Authors : Madhu K R, Madhu K R, Ayyali Ambresh, Ayyali Ambresh
DOI : 10.18231/j.ijn.2021.035
Volume : 7
Issue : 3
Year : 2021
Page No : 198-202
Introduction: Stroke is the second leading causes of death worldwide and one of the leading causes of disability. The most common cause of stroke is represented by cerebral ischemia and approximately 80% of strokes are due to ischemic cerebral infarction and 20% due to brain haemorrhage. Diabetes Mellitus is a very common metabolic disorder and it is an independent risk factor for stroke and is associated with 2 to 6 fold increased risk compared with non-diabetic subjects and worsens survival of patients with acute stroke.
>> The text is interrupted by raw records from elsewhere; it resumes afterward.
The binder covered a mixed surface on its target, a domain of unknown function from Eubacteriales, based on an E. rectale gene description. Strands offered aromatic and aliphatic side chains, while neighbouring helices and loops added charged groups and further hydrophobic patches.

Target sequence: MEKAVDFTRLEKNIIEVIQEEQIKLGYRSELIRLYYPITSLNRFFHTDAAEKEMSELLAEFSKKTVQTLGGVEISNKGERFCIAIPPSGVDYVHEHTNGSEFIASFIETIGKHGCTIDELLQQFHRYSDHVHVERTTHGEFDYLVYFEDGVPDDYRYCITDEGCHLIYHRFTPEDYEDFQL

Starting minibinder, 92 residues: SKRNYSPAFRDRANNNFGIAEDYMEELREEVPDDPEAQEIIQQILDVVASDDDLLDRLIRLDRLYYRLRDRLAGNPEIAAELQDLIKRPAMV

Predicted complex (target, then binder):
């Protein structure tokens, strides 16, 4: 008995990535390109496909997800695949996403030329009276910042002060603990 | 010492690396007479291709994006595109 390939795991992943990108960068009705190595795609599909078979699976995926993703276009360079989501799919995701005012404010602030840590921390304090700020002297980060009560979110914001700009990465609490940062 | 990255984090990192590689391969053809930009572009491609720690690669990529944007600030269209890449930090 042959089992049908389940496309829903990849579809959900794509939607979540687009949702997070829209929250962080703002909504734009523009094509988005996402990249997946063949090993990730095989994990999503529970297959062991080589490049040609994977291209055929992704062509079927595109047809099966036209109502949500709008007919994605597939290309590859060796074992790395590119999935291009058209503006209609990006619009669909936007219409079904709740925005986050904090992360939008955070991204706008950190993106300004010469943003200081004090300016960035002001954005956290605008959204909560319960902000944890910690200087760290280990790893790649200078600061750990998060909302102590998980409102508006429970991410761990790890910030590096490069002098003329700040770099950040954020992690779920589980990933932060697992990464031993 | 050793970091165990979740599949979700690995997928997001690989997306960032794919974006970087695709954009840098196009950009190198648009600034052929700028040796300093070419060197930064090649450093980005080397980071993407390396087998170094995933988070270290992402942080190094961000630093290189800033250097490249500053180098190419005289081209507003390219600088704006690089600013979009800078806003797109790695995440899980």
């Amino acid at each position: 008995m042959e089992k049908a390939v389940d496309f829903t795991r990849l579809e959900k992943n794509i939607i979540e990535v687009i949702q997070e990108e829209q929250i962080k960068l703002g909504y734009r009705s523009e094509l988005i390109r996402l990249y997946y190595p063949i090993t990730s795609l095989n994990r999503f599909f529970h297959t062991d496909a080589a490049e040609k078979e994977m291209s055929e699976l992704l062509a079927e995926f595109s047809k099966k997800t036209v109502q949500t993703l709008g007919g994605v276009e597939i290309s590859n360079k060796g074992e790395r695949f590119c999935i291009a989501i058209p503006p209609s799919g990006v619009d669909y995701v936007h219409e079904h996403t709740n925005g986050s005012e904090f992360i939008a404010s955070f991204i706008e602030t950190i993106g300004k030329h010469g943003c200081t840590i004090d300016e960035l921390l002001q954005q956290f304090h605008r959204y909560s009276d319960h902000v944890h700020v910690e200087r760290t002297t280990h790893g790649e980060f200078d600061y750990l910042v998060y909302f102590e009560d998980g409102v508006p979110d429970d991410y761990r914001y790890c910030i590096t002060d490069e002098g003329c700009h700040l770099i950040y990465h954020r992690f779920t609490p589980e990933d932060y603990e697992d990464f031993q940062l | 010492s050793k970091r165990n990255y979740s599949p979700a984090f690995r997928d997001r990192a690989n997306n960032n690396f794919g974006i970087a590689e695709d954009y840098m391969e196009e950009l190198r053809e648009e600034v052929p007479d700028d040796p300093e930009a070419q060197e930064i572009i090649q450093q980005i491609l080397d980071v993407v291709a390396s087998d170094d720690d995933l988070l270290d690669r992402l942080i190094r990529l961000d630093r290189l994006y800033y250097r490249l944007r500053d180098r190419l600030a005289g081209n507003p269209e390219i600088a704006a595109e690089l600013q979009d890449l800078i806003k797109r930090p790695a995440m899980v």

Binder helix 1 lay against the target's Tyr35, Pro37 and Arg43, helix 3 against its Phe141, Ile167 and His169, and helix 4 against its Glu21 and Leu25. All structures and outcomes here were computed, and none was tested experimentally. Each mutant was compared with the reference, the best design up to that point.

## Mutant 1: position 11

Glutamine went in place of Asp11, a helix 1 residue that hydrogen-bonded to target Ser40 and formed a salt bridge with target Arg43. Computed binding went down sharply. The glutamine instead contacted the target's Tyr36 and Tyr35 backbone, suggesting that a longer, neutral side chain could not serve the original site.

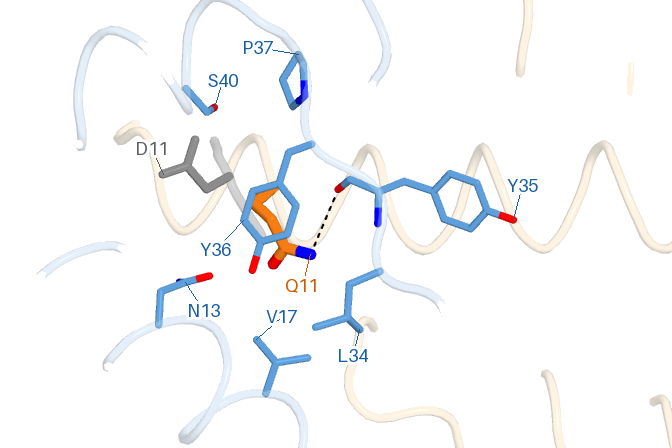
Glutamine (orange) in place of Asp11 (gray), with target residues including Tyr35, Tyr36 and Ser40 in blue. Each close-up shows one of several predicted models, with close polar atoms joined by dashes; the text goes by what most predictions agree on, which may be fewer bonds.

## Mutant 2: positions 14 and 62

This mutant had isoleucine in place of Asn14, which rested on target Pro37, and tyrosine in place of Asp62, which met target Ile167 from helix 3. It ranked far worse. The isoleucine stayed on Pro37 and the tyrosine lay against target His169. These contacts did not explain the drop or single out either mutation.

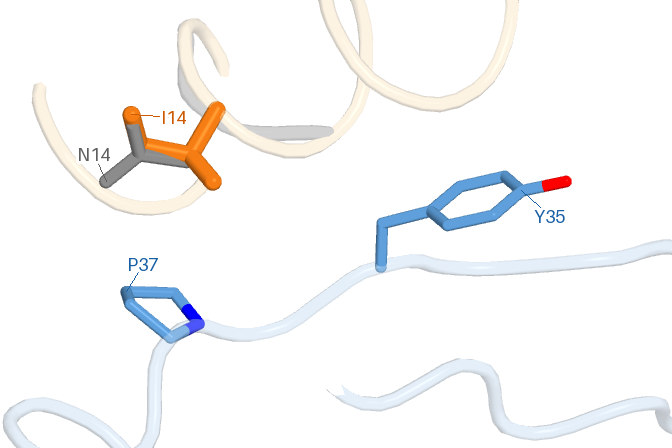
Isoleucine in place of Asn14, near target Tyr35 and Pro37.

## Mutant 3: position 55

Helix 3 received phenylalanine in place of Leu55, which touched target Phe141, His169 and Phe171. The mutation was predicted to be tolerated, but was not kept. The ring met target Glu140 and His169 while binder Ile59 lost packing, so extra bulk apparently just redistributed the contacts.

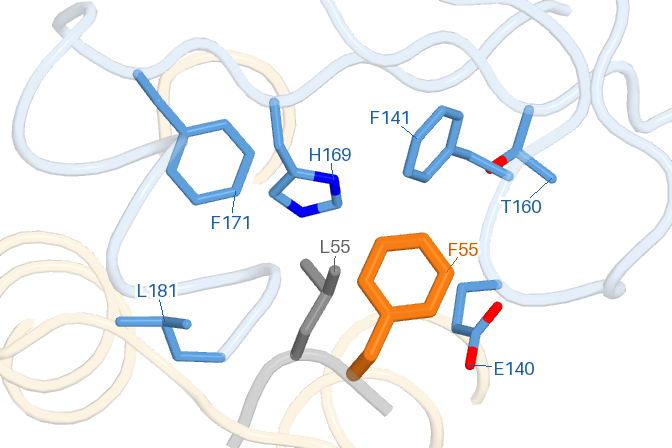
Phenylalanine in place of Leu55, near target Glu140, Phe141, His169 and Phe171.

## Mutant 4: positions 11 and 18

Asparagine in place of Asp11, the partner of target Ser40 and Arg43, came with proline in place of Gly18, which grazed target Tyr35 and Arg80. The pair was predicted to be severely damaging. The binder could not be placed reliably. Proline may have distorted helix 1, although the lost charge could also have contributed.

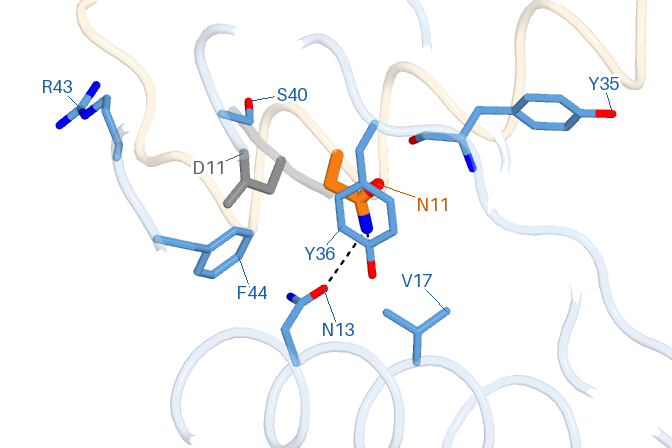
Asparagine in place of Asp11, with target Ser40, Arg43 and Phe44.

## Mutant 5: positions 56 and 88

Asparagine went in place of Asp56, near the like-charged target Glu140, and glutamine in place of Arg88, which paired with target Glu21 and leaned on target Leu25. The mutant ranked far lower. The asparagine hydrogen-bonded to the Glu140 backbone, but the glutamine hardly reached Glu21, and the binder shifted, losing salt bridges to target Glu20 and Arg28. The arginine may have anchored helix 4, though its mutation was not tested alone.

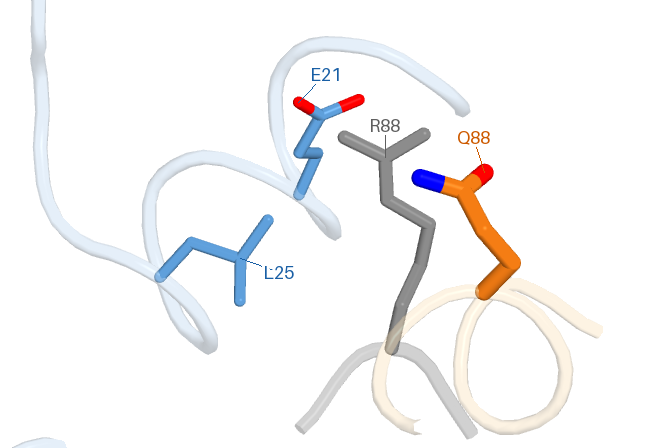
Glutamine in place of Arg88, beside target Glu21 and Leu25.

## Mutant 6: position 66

Glucose intolerance or even fasting hyperglycemia may follow an acute vascular event, and ensuing physical inactivity and poor food intake may lead to continued glucose intolerance. Thus, glucose intolerance in a stroke patient may or may not reflect glycemia prior to the event. Measurement of HbA1C rather than glucose as an indicator of prior glycemia offers a new perspective. The rate of non-enzymic glycosylation of hemoglobin is believed to depend largely or solely on plasma glucose concentration. Hence this study is to correlate HbA1c levels with clinical profile and Infarct size in patients with Acute Ischemic stroke.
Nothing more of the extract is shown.